Molecular Breeding for Salt Tolerance, Pre-Harvest Sprouting Resistance and Disease Resistance Using Synthetic Hexaploid Wheats, Genetic Transformation, and Associated Molecular Markers

Abstract

For the preharvest sprouting (PHS) studies, 2 accessions of Aegilops tauschii were chosen, based on their levels of dormancy, and crossed with durum wheat to produce synthetic hexaploids Syn36 and Syn37 following colchicine treatment. Elite, Australian PHS susceptible bread wheat cultivars, Janz, Yitpi, Mitre and Lang were crossed with the resistant Syn 36 and moderately-resistant Syn37. The RIL populations were grown under field conditions in Victoria, Australia. The PHS experiments identified RILs with phenotypic values outside the range of the parental genotypes, which can be differentiated statistically and repeatedly when exposed to more than 7 days of high humidity and rain in the artificial rain chamber.
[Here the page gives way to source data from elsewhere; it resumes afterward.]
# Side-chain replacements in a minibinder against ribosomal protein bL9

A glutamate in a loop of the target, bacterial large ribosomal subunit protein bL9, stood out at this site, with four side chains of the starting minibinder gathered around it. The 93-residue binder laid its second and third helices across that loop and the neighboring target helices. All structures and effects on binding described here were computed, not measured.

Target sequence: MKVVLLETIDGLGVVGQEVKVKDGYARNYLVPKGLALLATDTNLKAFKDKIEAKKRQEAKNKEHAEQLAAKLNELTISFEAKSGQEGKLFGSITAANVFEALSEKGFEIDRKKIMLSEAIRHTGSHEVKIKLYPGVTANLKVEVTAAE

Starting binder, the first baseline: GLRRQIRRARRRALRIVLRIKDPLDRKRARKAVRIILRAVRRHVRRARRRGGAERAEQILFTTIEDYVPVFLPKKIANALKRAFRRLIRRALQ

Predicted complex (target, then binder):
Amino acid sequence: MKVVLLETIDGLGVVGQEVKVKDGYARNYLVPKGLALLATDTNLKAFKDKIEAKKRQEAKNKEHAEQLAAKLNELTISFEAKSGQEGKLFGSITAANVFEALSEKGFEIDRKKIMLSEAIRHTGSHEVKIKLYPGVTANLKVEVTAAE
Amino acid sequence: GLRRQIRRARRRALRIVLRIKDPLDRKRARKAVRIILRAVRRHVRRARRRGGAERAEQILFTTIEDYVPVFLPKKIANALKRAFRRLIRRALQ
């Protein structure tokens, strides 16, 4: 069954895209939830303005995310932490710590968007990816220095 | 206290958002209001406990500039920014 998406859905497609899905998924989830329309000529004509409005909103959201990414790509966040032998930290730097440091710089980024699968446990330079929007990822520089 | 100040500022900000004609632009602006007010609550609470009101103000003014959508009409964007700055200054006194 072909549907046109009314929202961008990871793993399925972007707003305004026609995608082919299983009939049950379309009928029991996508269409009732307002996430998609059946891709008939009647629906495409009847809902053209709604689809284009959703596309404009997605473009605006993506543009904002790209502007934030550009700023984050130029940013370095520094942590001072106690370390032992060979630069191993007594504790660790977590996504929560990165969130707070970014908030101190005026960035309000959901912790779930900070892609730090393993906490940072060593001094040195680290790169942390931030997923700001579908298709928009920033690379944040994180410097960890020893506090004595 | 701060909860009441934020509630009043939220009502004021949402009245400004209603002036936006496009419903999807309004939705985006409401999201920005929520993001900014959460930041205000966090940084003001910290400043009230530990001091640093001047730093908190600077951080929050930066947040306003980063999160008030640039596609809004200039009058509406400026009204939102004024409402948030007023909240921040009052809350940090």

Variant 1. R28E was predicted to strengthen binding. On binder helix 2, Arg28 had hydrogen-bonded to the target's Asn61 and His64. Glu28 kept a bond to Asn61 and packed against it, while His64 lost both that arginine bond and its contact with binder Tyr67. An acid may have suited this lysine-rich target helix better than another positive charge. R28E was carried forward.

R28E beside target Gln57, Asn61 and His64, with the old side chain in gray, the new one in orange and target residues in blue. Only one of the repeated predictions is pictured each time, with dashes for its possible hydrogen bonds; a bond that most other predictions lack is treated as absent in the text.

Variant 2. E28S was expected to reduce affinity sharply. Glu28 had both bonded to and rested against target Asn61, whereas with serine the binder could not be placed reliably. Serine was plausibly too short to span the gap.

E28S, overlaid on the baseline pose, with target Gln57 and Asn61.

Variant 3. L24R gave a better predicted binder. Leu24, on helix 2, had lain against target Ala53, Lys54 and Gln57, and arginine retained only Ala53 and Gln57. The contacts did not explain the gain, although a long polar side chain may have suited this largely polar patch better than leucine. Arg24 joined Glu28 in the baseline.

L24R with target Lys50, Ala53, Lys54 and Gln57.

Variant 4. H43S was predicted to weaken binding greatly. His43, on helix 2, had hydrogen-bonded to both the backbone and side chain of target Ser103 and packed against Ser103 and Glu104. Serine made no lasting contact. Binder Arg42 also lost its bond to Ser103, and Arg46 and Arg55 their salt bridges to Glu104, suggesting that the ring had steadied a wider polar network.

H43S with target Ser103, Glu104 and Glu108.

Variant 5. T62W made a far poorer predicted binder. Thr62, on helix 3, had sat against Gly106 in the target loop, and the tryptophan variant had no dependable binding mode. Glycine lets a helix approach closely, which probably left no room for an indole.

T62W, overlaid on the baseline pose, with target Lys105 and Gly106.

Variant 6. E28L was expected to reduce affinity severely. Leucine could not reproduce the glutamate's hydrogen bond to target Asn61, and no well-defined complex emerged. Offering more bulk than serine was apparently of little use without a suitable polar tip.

In the Syn36 × Janz BC1F5RIL an association between SI and VI was observed. The association between GI14 and VI was stronger than between GI14 and SI indicating that different mechanisms may contribute to PHS resistance. Molecular characterization indicated that genomic regions on chromosomes 1D, 3D, 5D and 6D, mostly derived from A. tauschii, influenced PHS. The source of resistance on chromosome 6D was Janz. The salt tolerance studies identified 7 SH's that expressed significantly lower Na+ values in the 3rd leaf compared to Kharchia and Westonia. One SH expressed 57% less Na+ than Kharchia. In a related experiment, a total of 26 transformation vectors for expression of candidate genes targeted to extended tolerance for drought were created and 529 independent transgenic wheat plants generated.